Yeni yılın ilk yazısında çok şey söylemek istedim. Ama her yazıya, her duruma bir anlam yüklemeyi sevmem. Yıl boyunca yaşadıklarım zihnimde nasıl olsa. Çıkar bir gün, bir yerlerden. Sadece şunu demek yeterli şimdilik: Hırs, ikiyüzlülük ve kibir, ne kadar makyaj yaparlarsa yapsınlar, hemen kendilerini belli ediyorlar.

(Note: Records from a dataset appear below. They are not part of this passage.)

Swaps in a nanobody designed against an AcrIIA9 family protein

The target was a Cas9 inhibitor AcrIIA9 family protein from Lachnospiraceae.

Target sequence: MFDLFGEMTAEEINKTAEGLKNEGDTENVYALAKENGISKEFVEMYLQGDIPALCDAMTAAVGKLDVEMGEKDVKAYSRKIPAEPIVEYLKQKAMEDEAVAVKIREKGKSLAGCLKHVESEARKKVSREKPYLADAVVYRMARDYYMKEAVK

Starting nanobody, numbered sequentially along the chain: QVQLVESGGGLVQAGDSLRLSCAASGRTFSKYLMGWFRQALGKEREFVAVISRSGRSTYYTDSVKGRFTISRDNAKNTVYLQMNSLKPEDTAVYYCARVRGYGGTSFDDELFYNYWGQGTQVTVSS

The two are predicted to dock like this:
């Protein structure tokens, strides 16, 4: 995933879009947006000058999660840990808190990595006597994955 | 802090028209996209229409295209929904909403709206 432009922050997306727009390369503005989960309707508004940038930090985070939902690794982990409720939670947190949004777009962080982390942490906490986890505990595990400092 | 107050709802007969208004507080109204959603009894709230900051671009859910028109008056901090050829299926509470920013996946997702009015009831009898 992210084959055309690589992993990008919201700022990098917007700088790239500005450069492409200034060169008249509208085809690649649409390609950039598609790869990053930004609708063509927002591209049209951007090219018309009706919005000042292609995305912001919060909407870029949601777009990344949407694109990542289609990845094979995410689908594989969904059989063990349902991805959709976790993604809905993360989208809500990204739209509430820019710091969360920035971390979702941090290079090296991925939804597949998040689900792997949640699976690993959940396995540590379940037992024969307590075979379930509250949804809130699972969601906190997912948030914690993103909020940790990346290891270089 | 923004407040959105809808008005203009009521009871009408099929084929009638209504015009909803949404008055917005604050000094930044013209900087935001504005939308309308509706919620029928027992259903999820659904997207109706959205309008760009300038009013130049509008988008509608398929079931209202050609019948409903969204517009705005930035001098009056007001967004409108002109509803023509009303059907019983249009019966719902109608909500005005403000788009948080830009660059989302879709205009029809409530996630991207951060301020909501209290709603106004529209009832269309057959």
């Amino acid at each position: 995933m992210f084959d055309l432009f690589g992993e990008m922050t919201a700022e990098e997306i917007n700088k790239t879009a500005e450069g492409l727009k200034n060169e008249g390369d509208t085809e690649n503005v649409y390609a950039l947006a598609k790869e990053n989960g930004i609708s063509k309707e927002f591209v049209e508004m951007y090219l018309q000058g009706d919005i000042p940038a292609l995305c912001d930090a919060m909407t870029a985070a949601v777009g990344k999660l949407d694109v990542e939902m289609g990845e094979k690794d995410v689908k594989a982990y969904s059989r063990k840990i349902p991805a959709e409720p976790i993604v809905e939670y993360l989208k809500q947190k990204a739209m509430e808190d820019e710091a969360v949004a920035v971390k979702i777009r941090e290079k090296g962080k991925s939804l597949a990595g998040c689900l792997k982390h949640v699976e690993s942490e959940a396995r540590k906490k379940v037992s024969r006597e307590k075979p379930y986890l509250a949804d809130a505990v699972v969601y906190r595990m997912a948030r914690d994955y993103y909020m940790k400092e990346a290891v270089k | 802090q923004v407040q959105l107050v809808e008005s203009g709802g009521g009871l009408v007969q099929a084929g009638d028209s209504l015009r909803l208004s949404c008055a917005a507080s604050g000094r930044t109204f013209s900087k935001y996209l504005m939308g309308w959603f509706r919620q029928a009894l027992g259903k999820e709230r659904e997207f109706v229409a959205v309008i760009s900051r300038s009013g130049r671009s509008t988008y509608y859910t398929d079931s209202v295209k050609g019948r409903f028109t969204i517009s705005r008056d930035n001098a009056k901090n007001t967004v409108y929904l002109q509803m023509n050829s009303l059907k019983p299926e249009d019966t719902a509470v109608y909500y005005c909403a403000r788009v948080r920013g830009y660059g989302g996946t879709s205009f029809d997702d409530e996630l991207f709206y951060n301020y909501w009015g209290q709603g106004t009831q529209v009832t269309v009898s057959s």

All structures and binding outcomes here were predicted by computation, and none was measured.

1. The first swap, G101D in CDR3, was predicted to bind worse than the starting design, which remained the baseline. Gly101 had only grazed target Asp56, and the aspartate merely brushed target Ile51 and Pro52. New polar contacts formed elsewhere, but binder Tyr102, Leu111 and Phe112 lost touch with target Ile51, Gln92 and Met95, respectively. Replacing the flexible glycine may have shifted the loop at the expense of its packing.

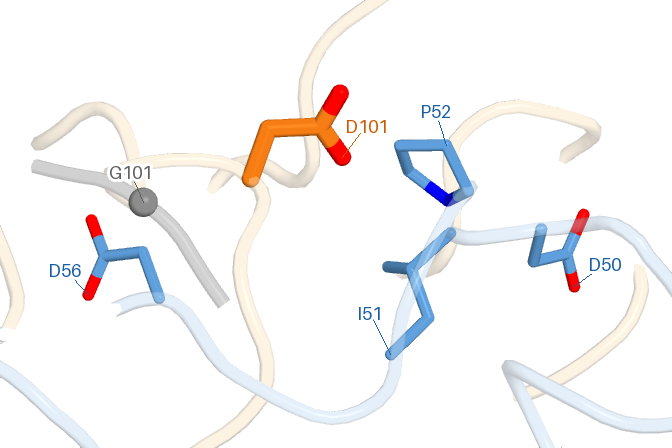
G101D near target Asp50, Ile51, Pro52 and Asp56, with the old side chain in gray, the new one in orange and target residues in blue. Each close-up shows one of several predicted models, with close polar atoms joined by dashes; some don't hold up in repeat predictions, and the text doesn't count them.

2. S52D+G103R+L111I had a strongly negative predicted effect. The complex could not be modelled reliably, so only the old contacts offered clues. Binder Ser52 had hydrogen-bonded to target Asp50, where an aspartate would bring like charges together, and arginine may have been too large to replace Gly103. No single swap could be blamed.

Sözü uzatmadan, bir şarkıyla başlamak istedim yeni yıla. Nedendir bilmem, aklıma Eva Cassidy düştü. Bilenler bilir hikayesini; 1963 doğumlu, Amerikalı bir şarkıcı Cassidy. Country-gospel şarkılarının tarihinde hüzünlü bir hikaye… İlk albümü, yanılmıyorsam, 1992 tarihli. Ama daha iyi bilinen albüm, doksanların ikinci yarısında yayınlanan ve benim de çok sevdiğim Live At Blues Alley. Bu albüm, belli bir dinleyici kitlesine ulaşmasını sağlamış ama açıkçası çok da tanınmış, albümleri çok satan bir şarkıcı haline getirmemiş Eva Cassidy’i. Zaten hikaye daha fazla ilerlemeden sonlanmış. Cassidy, bir deri kanseri türü olan melanoma yüzünden 1996 yılında hayatını kaybetmiş. 33 yaşındayken.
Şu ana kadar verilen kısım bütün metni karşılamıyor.